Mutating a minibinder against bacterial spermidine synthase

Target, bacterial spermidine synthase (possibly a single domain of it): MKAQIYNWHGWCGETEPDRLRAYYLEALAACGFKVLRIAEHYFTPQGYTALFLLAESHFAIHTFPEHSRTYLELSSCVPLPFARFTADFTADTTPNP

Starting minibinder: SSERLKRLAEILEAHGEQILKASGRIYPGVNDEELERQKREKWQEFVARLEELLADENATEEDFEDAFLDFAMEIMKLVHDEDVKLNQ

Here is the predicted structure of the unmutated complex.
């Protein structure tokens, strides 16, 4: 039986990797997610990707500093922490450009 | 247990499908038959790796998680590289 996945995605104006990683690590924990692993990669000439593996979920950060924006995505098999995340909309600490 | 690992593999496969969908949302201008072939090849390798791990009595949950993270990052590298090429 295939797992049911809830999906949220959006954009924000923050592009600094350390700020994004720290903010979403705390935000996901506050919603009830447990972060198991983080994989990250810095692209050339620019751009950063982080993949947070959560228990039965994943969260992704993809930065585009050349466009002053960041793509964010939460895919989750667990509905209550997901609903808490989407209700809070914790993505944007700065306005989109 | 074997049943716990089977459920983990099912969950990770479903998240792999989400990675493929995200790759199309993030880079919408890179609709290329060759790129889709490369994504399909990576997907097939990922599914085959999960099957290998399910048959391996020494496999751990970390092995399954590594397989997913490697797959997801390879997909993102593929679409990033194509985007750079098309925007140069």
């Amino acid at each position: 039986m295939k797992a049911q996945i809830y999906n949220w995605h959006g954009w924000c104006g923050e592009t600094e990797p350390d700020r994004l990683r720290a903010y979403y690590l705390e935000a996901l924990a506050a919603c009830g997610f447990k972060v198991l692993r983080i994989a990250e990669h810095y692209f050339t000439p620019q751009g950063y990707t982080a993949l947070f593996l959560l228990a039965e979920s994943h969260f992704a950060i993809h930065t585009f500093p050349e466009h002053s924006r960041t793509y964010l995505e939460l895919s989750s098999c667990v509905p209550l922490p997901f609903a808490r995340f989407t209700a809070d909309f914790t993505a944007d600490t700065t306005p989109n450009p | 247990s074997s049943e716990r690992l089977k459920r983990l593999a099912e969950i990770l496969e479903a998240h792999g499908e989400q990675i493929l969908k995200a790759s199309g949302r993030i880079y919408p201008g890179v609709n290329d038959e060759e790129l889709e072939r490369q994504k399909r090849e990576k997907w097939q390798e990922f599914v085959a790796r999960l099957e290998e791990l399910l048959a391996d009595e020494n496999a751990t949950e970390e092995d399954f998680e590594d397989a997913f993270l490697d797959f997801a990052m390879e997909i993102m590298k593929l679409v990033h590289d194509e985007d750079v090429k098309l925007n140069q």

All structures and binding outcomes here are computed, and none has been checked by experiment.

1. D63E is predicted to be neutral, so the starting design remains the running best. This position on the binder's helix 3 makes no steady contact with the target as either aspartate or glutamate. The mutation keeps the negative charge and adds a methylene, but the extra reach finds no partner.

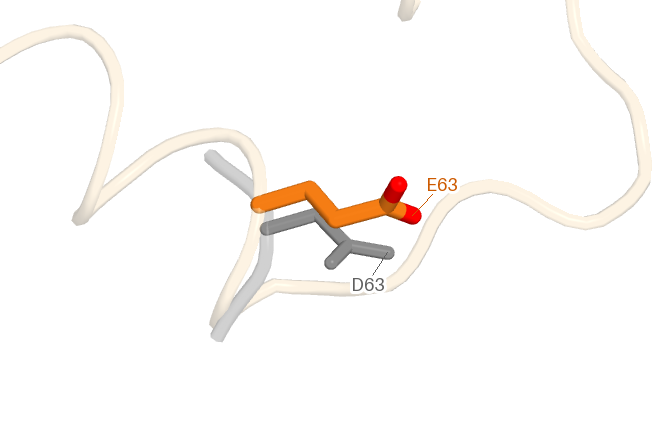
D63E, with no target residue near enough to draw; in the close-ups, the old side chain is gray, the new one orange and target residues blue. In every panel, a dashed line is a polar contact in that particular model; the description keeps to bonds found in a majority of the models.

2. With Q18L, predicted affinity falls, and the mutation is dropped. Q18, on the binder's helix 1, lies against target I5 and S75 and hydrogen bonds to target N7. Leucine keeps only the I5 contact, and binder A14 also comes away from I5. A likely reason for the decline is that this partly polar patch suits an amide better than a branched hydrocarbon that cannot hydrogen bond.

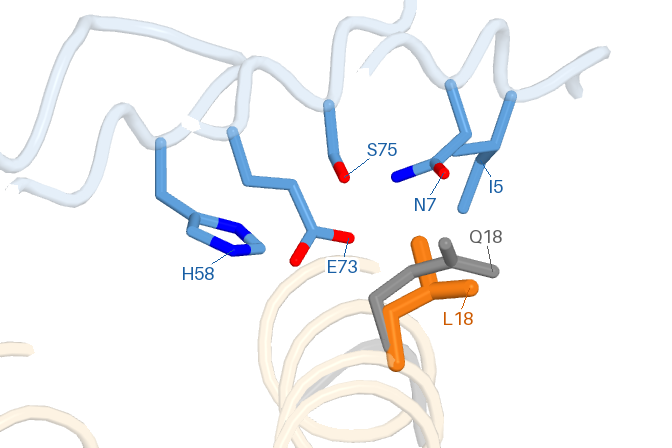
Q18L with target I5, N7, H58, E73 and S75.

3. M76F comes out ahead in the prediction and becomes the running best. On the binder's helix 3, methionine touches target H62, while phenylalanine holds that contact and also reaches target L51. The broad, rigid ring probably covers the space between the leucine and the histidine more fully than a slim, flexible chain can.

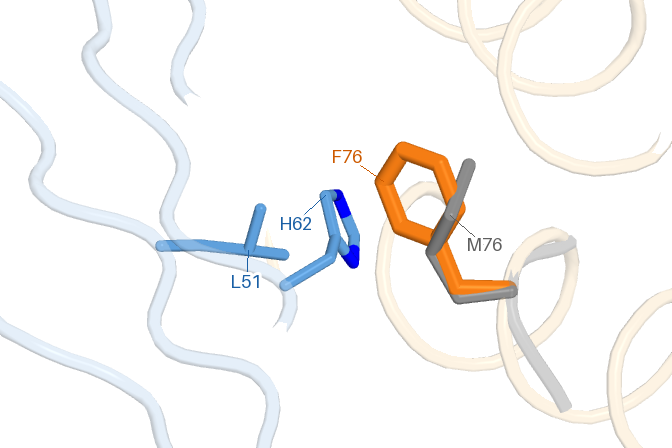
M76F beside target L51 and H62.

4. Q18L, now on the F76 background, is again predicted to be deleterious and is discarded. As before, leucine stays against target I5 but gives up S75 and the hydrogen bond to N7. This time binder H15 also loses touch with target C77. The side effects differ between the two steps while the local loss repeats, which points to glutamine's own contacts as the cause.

##############################

## Exercise
Once the pictures are set aside, output all of the data above verbatim.

## Result for this task
Mutating a minibinder against bacterial spermidine synthase

Target, bacterial spermidine synthase (possibly a single domain of it): MKAQIYNWHGWCGETEPDRLRAYYLEALAACGFKVLRIAEHYFTPQGYTALFLLAESHFAIHTFPEHSRTYLELSSCVPLPFARFTADFTADTTPNP

Starting minibinder: SSERLKRLAEILEAHGEQILKASGRIYPGVNDEELERQKREKWQEFVARLEELLADENATEEDFEDAFLDFAMEIMKLVHDEDVKLNQ

Here is the predicted structure of the unmutated complex.
């Protein structure tokens, strides 16, 4: 039986990797997610990707500093922490450009 | 247990499908038959790796998680590289 996945995605104006990683690590924990692993990669000439593996979920950060924006995505098999995340909309600490 | 690992593999496969969908949302201008072939090849390798791990009595949950993270990052590298090429 295939797992049911809830999906949220959006954009924000923050592009600094350390700020994004720290903010979403705390935000996901506050919603009830447990972060198991983080994989990250810095692209050339620019751009950063982080993949947070959560228990039965994943969260992704993809930065585009050349466009002053960041793509964010939460895919989750667990509905209550997901609903808490989407209700809070914790993505944007700065306005989109 | 074997049943716990089977459920983990099912969950990770479903998240792999989400990675493929995200790759199309993030880079919408890179609709290329060759790129889709490369994504399909990576997907097939990922599914085959999960099957290998399910048959391996020494496999751990970390092995399954590594397989997913490697797959997801390879997909993102593929679409990033194509985007750079098309925007140069």
């Amino acid at each position: 039986m295939k797992a049911q996945i809830y999906n949220w995605h959006g954009w924000c104006g923050e592009t600094e990797p350390d700020r994004l990683r720290a903010y979403y690590l705390e935000a996901l924990a506050a919603c009830g997610f447990k972060v198991l692993r983080i994989a990250e990669h810095y692209f050339t000439p620019q751009g950063y990707t982080a993949l947070f593996l959560l228990a039965e979920s994943h969260f992704a950060i993809h930065t585009f500093p050349e466009h002053s924006r960041t793509y964010l995505e939460l895919s989750s098999c667990v509905p209550l922490p997901f609903a808490r995340f989407t209700a809070d909309f914790t993505a944007d600490t700065t306005p989109n450009p | 247990s074997s049943e716990r690992l089977k459920r983990l593999a099912e969950i990770l496969e479903a998240h792999g499908e989400q990675i493929l969908k995200a790759s199309g949302r993030i880079y919408p201008g890179v609709n290329d038959e060759e790129l889709e072939r490369q994504k399909r090849e990576k997907w097939q390798e990922f599914v085959a790796r999960l099957e290998e791990l399910l048959a391996d009595e020494n496999a751990t949950e970390e092995d399954f998680e590594d397989a997913f993270l490697d797959f997801a990052m390879e997909i993102m590298k593929l679409v990033h590289d194509e985007d750079v090429k098309l925007n140069q």

All structures and binding outcomes here are computed, and none has been checked by experiment.

1. D63E is predicted to be neutral, so the starting design remains the running best. This position on the binder's helix 3 makes no steady contact with the target as either aspartate or glutamate. The mutation keeps the negative charge and adds a methylene, but the extra reach finds no partner.

D63E, with no target residue near enough to draw; in the close-ups, the old side chain is gray, the new one orange and target residues blue. In every panel, a dashed line is a polar contact in that particular model; the description keeps to bonds found in a majority of the models.

2. With Q18L, predicted affinity falls, and the mutation is dropped. Q18, on the binder's helix 1, lies against target I5 and S75 and hydrogen bonds to target N7. Leucine keeps only the I5 contact, and binder A14 also comes away from I5. A likely reason for the decline is that this partly polar patch suits an amide better than a branched hydrocarbon that cannot hydrogen bond.

Q18L with target I5, N7, H58, E73 and S75.

3. M76F comes out ahead in the prediction and becomes the running best. On the binder's helix 3, methionine touches target H62, while phenylalanine holds that contact and also reaches target L51. The broad, rigid ring probably covers the space between the leucine and the histidine more fully than a slim, flexible chain can.

M76F beside target L51 and H62.

4. Q18L, now on the F76 background, is again predicted to be deleterious and is discarded. As before, leucine stays against target I5 but gives up S75 and the hydrogen bond to N7. This time binder H15 also loses touch with target C77. The side effects differ between the two steps while the local loss repeats, which points to glutamine's own contacts as the cause.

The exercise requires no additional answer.